I generally keep this documentation simple by creating separate lists for nouns and verbs in a spreadsheet, listing each preferred term, and any obvious non-preferred terms. For example, “Edit” might be the preferred term, with “Update” as a non-preferred term.
The topic of vocabulary can get into the field of library science, including the development of taxonomies and formal controlled vocabularies. Library Science is not my field, and so on projects where this level of vocabulary development has been a requirement, I’ve worked with library science specialists.
The architecture map should be a familiar artifact for most UX designers. Its goal is to communicate how the application or web site is structured, and typically represents an information (or functional) hierarchy.
In practice, I find it’s most useful to communicate architecture as part of the navigational framework (described in the next section). However, I will often represent the very top level of the architecture in map form, along with a description of what each section or area is intended to contain.
I consider the navigational framework to include:
- The top-level (global) menu bar, including global functions such as search
- Top-level menus displaying second-level topics or function
- Page-level navigation, including breadcrumb scheme and page-level navigation bars and menus
- Within-page view manipulation controls
I document the navigational framework as on a set of pages within my design tool. The exact form of the documentation varies depending on the system’s breadth and depth. Systems that are both narrow in breadth and shallow in depth will have a simpler navigation scheme; broad and deep systems will have a more elaborate scheme.

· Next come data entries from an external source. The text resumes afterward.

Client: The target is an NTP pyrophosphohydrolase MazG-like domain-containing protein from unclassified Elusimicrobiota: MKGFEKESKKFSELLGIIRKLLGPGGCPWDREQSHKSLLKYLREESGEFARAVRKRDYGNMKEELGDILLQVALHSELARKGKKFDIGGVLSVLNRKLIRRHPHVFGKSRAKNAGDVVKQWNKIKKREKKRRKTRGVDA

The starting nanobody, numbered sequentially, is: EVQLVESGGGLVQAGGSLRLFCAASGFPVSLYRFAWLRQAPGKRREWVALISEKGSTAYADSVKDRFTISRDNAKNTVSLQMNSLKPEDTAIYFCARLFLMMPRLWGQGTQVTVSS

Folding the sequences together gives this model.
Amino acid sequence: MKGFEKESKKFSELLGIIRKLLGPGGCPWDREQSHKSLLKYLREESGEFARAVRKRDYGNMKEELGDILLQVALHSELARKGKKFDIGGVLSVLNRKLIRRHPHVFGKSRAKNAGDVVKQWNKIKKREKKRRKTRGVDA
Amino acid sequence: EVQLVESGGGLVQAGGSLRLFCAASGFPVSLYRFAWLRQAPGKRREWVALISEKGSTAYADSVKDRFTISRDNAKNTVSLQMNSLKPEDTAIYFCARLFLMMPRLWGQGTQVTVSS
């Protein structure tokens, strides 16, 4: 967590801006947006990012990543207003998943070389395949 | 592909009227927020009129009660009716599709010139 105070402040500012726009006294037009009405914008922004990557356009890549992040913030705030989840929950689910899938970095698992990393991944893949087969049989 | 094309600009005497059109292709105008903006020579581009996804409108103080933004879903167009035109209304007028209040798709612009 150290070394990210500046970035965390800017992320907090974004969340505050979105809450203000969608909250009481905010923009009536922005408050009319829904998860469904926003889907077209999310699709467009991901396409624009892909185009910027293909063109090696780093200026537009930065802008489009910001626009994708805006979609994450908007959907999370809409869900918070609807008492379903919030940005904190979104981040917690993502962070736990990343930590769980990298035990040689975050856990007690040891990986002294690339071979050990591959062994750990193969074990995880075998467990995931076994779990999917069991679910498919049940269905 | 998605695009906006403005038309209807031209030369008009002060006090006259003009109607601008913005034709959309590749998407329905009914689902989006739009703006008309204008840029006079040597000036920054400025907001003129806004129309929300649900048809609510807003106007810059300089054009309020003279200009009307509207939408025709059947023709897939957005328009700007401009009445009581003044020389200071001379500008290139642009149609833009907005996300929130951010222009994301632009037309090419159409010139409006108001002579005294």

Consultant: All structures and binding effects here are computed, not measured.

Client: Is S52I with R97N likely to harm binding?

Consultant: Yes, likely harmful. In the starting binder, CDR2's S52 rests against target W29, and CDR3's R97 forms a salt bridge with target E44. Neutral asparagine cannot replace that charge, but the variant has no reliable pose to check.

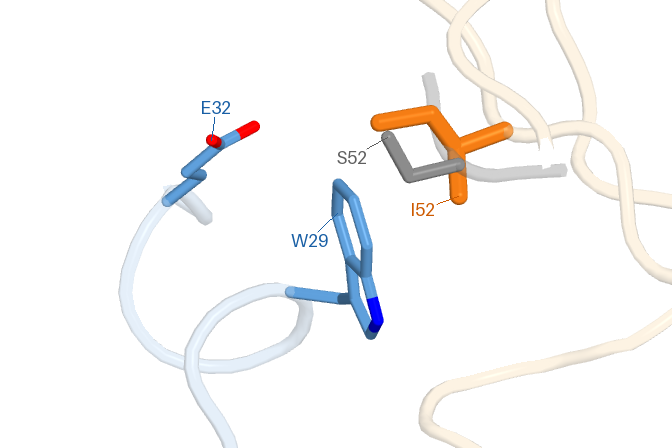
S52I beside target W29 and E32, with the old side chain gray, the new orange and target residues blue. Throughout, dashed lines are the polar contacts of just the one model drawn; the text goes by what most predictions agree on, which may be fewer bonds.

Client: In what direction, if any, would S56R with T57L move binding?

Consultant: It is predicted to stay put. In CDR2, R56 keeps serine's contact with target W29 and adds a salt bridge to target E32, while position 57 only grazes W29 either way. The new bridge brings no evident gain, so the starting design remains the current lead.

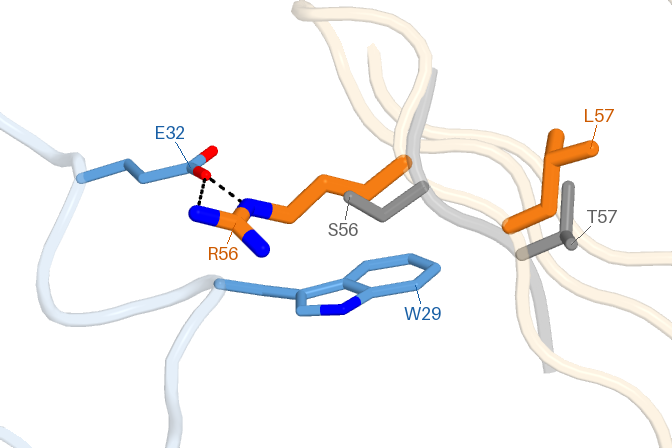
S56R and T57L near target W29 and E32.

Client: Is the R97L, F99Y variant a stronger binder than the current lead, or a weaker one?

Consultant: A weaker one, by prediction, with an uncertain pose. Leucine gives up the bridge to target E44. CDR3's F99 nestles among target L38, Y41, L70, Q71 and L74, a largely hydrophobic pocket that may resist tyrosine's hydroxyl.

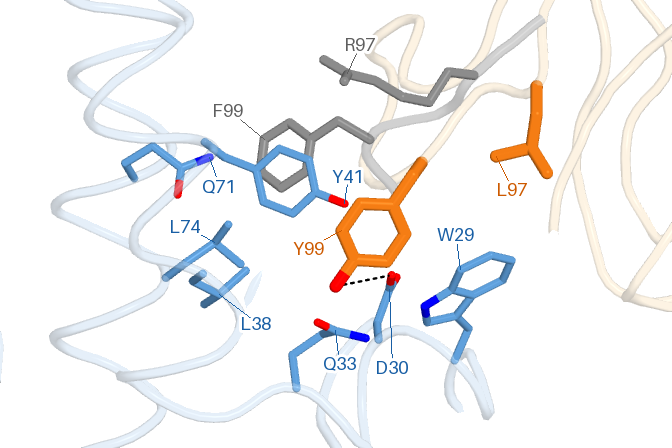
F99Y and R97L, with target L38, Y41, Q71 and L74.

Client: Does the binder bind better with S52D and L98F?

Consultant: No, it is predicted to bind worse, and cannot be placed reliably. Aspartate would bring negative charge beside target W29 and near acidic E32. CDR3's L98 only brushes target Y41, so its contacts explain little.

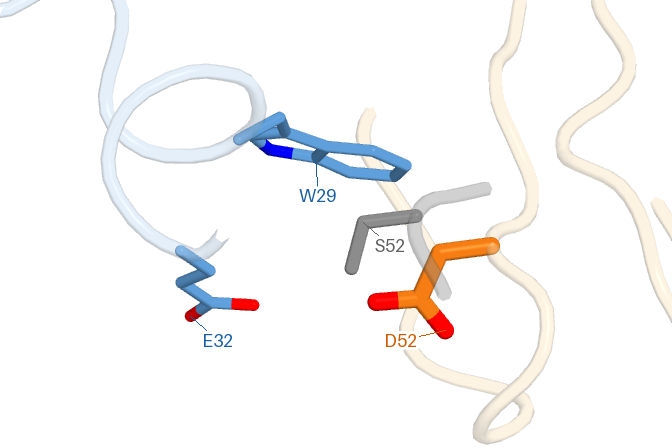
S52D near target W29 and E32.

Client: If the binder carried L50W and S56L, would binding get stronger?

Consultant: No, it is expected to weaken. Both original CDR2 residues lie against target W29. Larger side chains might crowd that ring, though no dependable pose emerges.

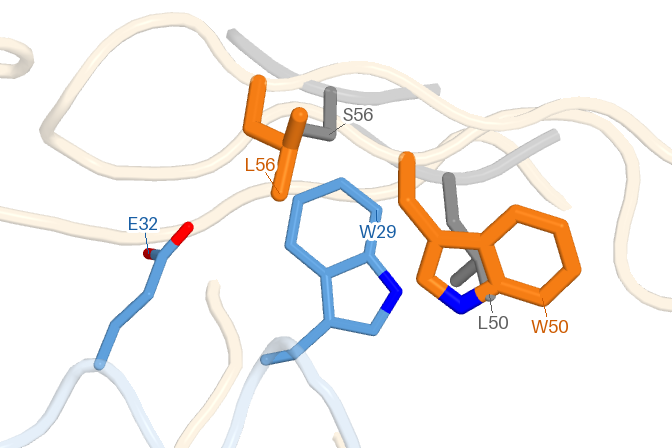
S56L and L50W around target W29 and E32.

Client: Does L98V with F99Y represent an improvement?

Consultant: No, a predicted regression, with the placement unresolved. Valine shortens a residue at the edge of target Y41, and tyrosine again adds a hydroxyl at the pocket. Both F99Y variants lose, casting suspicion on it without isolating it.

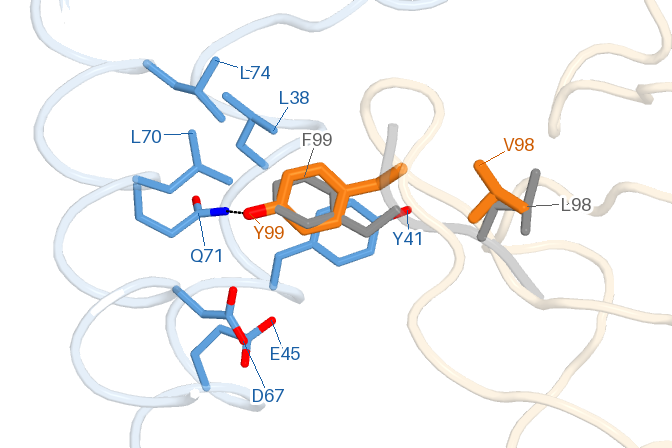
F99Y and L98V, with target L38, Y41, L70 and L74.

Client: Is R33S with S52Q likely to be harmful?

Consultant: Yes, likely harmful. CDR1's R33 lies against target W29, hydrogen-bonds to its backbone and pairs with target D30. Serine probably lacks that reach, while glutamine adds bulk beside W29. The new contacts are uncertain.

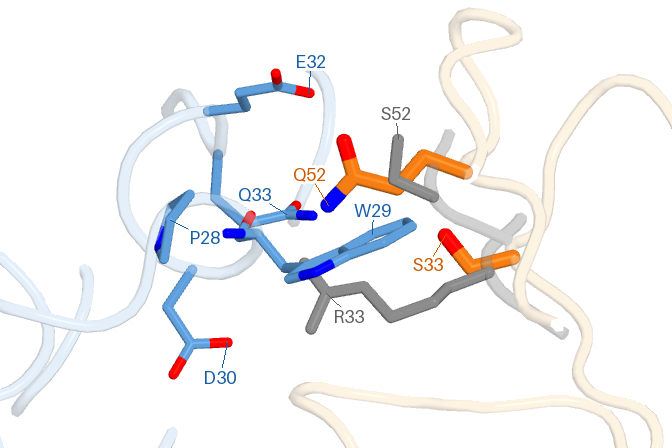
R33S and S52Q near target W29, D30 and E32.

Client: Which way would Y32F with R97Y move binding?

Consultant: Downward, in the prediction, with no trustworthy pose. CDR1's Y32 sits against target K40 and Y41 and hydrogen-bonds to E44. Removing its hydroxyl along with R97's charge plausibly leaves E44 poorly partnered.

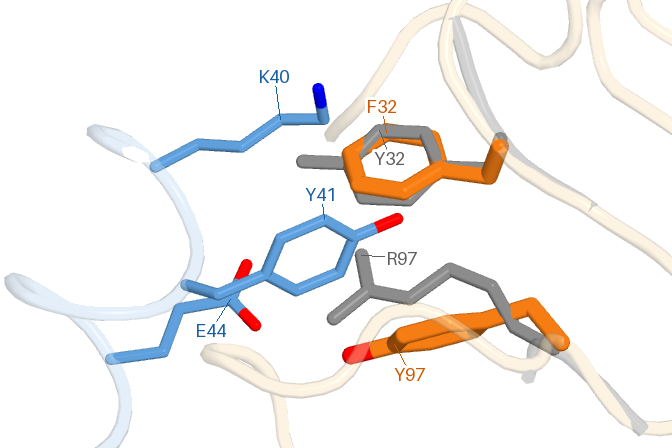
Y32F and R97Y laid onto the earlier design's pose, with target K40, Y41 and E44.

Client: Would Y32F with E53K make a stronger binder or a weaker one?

For page-level navigation, it’s essential to develop conventions by working out a series of drill-down paths to the last (end) node in the path. Page archetypes (described in the next section) serve this purpose well.
Designing navigation using drill-down paths ensures the scheme hangs together without gaps or inconsistencies. Some example paths using page archetypes are below:
- For a web site: Home > Topic Overview > Topic Detail
- For an application: Dashboard > Status Summary > Status Detail
- For a path initiated via search: Home > Search Results > Topic Detail
These are simplified examples for illustration purposes; in reality, both the page archetypes and drill-down paths can be more complicated.
Page archetypes are specific genres of pages that share layout characteristics and serve the same essential function.
Page archetypes may be defined as part of a design system, particularly more mature systems. But these may be more skeletal templates that require more documentation in their actual implementation.
Documentation I typically include for page archetypes includes the function of the archetype, an explanation of layout conventions, and any necessary annotations for standard elements such as menus, buttons, and controls.
Standardized components include elements that are shared across the breadth of a web site or system. These may already be documented as part of an existing design system (in which case there is no need to repeat it). However, you may have elements that are standard within your system, but not broadly applicable enough to be included in your organization’s design system.
For example, on a recent project, I designed a “Compare Results” function specific to that system’s data analysis. In this case, I reviewed the function with the design system committee, but they deemed it too specialized to include in the broader design system.
I consider the above a framework for creating design documentation, not a checklist or edict. It is always a judgment call on how much documentation is necessary to make sure design intent is clear. For each project, I mentally create a persona who will need to use the documentation — someone with no involvement in the project — and imagine what they would need to implement the design successfully.
I encourage all UX designers to document-as-you-go. In my experience, it ultimately saves everyone time and results in better design outcomes.